• **PROBLEM TO WORK ON**
Write out only the opening lines of the entries, through the line with "Here is the".

• **RECORD EXTRACTS**
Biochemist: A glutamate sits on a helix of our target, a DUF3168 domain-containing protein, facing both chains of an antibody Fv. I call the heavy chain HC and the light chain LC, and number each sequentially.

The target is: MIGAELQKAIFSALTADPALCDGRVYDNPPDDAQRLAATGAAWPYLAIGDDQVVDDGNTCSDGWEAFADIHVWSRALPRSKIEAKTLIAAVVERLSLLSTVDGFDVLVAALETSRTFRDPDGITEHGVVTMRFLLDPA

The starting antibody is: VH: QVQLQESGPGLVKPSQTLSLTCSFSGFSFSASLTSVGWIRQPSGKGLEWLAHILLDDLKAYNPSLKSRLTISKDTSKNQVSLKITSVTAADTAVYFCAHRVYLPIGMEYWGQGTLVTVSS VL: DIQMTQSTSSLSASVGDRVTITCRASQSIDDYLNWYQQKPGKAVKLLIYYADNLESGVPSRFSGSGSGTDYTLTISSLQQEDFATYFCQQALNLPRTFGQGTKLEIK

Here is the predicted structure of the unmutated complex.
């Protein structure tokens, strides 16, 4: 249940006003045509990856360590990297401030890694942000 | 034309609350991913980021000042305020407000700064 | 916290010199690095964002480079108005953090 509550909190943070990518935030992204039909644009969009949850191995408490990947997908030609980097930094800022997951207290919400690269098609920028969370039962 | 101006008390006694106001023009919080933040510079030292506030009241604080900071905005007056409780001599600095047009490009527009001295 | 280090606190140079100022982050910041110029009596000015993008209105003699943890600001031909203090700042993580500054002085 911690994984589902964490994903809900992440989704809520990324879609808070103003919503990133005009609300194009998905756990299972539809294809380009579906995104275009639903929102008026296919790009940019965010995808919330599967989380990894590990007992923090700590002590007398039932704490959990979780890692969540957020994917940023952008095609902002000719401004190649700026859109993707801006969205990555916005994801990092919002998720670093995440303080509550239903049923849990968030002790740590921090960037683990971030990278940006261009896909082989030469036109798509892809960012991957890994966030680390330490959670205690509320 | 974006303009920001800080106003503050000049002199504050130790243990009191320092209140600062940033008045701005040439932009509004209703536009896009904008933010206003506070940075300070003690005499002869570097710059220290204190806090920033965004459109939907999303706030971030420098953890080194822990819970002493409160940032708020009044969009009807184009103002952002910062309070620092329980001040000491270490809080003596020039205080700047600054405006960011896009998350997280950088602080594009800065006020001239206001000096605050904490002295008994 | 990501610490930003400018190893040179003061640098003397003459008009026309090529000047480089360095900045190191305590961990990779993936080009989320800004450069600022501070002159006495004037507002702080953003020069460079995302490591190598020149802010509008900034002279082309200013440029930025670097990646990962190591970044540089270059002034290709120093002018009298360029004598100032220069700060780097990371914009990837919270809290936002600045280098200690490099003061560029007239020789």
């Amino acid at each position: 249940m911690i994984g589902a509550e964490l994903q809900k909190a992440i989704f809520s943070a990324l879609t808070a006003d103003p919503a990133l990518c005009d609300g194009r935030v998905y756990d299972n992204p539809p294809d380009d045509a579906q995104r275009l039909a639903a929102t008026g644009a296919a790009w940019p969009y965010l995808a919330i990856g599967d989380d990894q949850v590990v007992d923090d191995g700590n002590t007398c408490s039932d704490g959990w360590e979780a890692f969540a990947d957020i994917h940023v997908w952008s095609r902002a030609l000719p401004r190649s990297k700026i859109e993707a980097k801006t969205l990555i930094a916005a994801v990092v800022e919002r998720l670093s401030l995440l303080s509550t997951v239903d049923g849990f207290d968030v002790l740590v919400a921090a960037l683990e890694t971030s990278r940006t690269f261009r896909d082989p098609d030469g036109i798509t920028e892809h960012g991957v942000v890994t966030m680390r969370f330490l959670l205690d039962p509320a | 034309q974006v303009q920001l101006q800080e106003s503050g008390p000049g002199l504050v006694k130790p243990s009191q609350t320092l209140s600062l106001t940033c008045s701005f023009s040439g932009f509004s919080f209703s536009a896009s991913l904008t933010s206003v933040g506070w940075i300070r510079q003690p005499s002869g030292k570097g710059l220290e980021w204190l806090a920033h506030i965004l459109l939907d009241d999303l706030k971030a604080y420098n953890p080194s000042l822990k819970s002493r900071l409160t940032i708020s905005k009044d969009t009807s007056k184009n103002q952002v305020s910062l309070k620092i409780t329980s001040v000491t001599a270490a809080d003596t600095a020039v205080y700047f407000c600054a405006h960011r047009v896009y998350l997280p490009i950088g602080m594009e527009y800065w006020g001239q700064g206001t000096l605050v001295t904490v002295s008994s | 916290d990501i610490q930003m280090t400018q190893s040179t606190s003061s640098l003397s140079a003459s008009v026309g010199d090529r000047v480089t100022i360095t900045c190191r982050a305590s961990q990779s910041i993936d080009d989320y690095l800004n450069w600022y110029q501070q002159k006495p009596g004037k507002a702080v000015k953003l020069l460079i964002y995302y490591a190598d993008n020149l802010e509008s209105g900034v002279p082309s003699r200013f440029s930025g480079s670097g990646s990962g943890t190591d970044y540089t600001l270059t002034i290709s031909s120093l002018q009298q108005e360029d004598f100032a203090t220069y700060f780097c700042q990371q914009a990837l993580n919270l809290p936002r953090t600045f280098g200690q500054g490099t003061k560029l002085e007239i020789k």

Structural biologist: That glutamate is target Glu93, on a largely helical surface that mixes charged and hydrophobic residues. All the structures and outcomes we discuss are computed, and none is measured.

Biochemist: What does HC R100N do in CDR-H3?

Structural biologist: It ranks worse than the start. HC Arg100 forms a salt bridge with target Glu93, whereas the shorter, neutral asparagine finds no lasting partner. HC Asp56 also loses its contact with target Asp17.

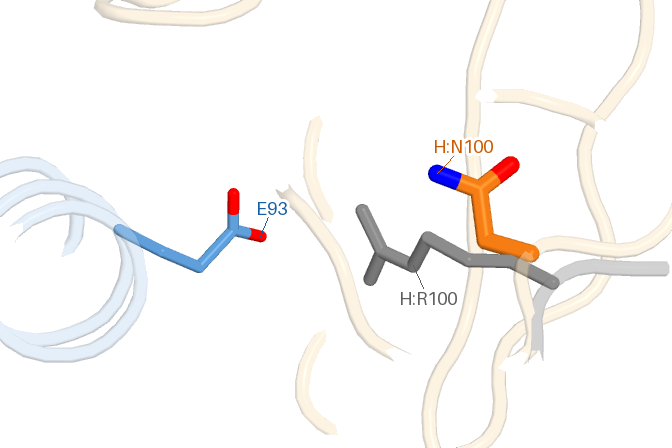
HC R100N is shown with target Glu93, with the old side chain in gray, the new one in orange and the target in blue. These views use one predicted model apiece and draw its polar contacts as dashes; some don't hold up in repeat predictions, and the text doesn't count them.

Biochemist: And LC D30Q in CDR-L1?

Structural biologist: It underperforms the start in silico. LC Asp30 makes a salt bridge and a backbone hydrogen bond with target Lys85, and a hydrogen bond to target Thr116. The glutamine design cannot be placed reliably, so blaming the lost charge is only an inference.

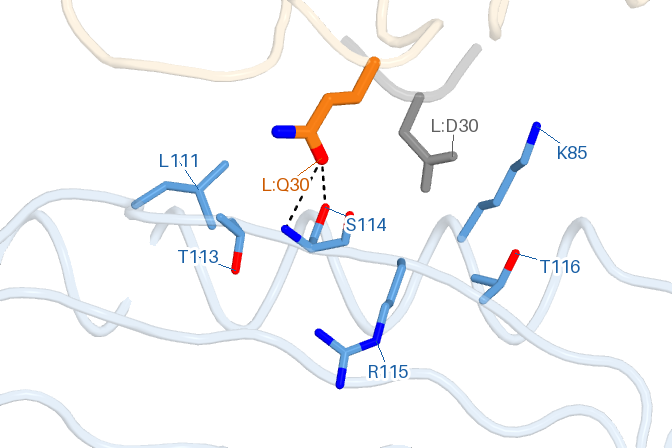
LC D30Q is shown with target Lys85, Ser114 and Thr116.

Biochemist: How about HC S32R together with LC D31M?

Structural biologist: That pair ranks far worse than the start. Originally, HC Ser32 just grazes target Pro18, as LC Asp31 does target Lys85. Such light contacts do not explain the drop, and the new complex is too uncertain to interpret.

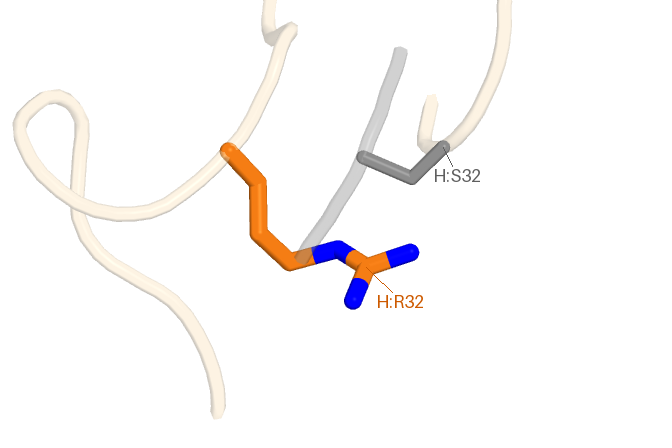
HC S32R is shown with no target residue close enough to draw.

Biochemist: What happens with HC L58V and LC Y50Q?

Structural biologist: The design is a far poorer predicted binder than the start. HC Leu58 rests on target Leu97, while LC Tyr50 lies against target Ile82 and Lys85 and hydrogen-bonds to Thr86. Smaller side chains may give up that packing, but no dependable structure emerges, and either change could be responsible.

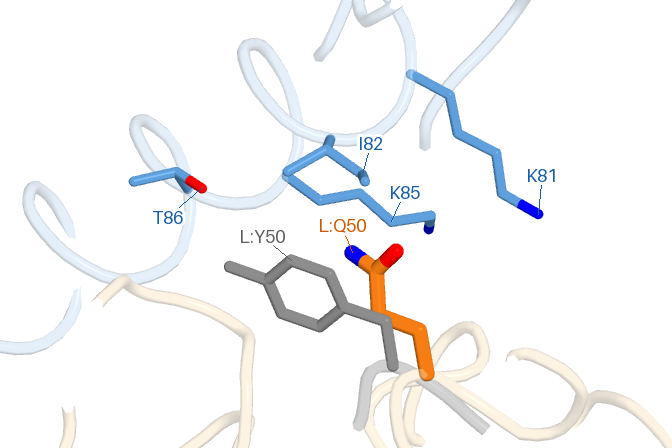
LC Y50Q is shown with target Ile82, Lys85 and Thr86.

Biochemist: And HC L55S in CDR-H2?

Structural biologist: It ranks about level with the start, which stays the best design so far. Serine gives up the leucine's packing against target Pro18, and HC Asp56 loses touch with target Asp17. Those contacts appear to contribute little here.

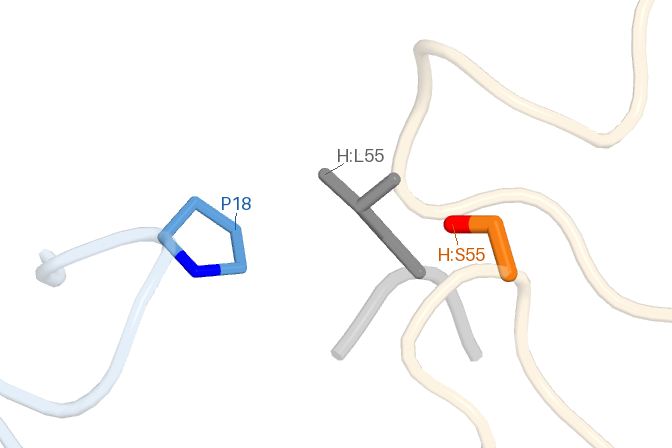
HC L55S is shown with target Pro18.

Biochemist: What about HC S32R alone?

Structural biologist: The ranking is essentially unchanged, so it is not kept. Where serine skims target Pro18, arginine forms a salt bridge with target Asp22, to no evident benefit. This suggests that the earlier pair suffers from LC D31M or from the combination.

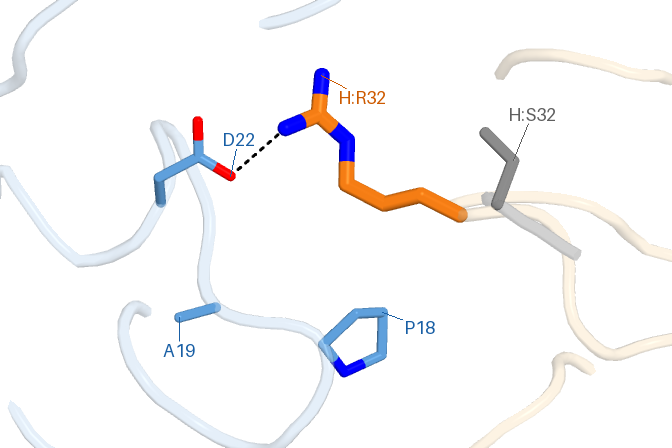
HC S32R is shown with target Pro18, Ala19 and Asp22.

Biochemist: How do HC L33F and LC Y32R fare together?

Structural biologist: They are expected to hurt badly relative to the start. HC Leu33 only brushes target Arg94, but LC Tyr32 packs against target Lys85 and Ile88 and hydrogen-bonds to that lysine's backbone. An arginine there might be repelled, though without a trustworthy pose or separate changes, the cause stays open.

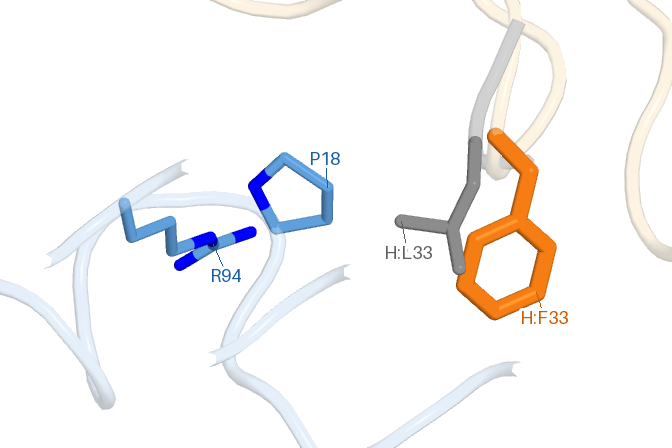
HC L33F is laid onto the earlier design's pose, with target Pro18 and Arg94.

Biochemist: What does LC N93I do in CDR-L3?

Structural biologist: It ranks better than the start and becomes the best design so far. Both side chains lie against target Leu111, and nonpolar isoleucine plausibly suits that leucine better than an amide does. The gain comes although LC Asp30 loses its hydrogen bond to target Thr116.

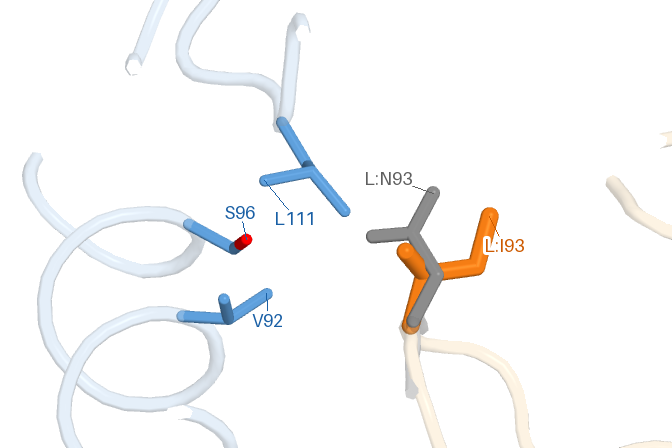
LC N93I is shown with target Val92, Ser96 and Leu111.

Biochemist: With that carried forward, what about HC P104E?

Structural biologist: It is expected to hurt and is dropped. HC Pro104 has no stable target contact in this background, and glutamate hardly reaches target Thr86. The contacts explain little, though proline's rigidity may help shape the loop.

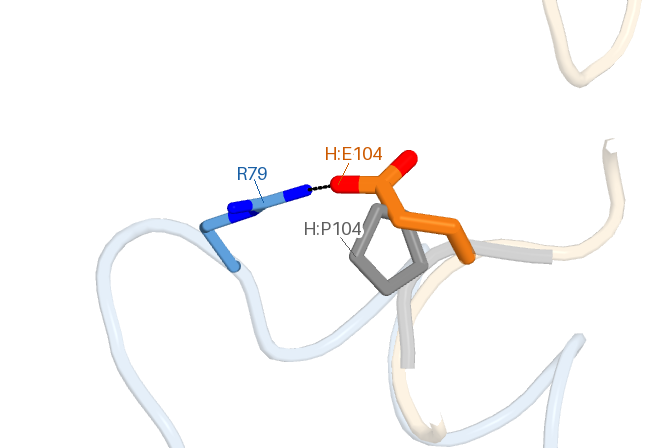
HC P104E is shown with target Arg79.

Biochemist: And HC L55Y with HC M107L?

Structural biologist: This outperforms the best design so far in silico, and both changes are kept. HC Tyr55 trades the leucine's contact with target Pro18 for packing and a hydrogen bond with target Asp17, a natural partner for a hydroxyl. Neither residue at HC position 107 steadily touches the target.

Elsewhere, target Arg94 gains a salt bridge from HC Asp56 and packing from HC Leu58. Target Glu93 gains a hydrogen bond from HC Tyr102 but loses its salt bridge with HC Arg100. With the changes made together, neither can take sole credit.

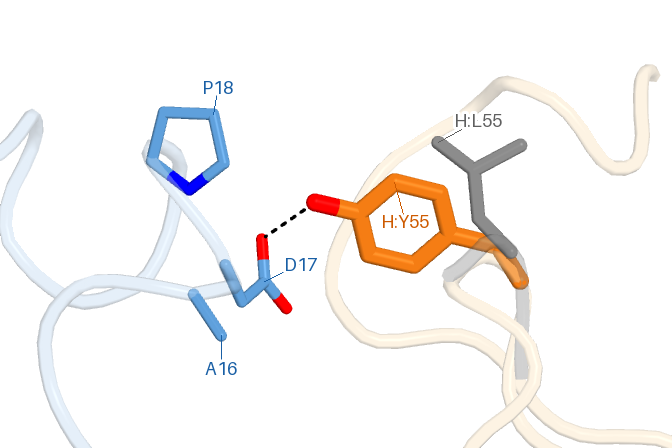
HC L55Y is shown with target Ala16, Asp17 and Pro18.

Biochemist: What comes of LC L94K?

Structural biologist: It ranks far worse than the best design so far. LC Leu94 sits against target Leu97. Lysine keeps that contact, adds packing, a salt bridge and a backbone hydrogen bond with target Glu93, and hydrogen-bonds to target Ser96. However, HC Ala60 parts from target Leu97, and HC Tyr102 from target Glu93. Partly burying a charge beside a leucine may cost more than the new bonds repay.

• **EXERCISE OUTPUT**
Biochemist: A glutamate sits on a helix of our target, a DUF3168 domain-containing protein, facing both chains of an antibody Fv. I call the heavy chain HC and the light chain LC, and number each sequentially.

The target is: MIGAELQKAIFSALTADPALCDGRVYDNPPDDAQRLAATGAAWPYLAIGDDQVVDDGNTCSDGWEAFADIHVWSRALPRSKIEAKTLIAAVVERLSLLSTVDGFDVLVAALETSRTFRDPDGITEHGVVTMRFLLDPA

The starting antibody is: VH: QVQLQESGPGLVKPSQTLSLTCSFSGFSFSASLTSVGWIRQPSGKGLEWLAHILLDDLKAYNPSLKSRLTISKDTSKNQVSLKITSVTAADTAVYFCAHRVYLPIGMEYWGQGTLVTVSS VL: DIQMTQSTSSLSASVGDRVTITCRASQSIDDYLNWYQQKPGKAVKLLIYYADNLESGVPSRFSGSGSGTDYTLTISSLQQEDFATYFCQQALNLPRTFGQGTKLEIK

Here is the predicted structure of the unmutated complex.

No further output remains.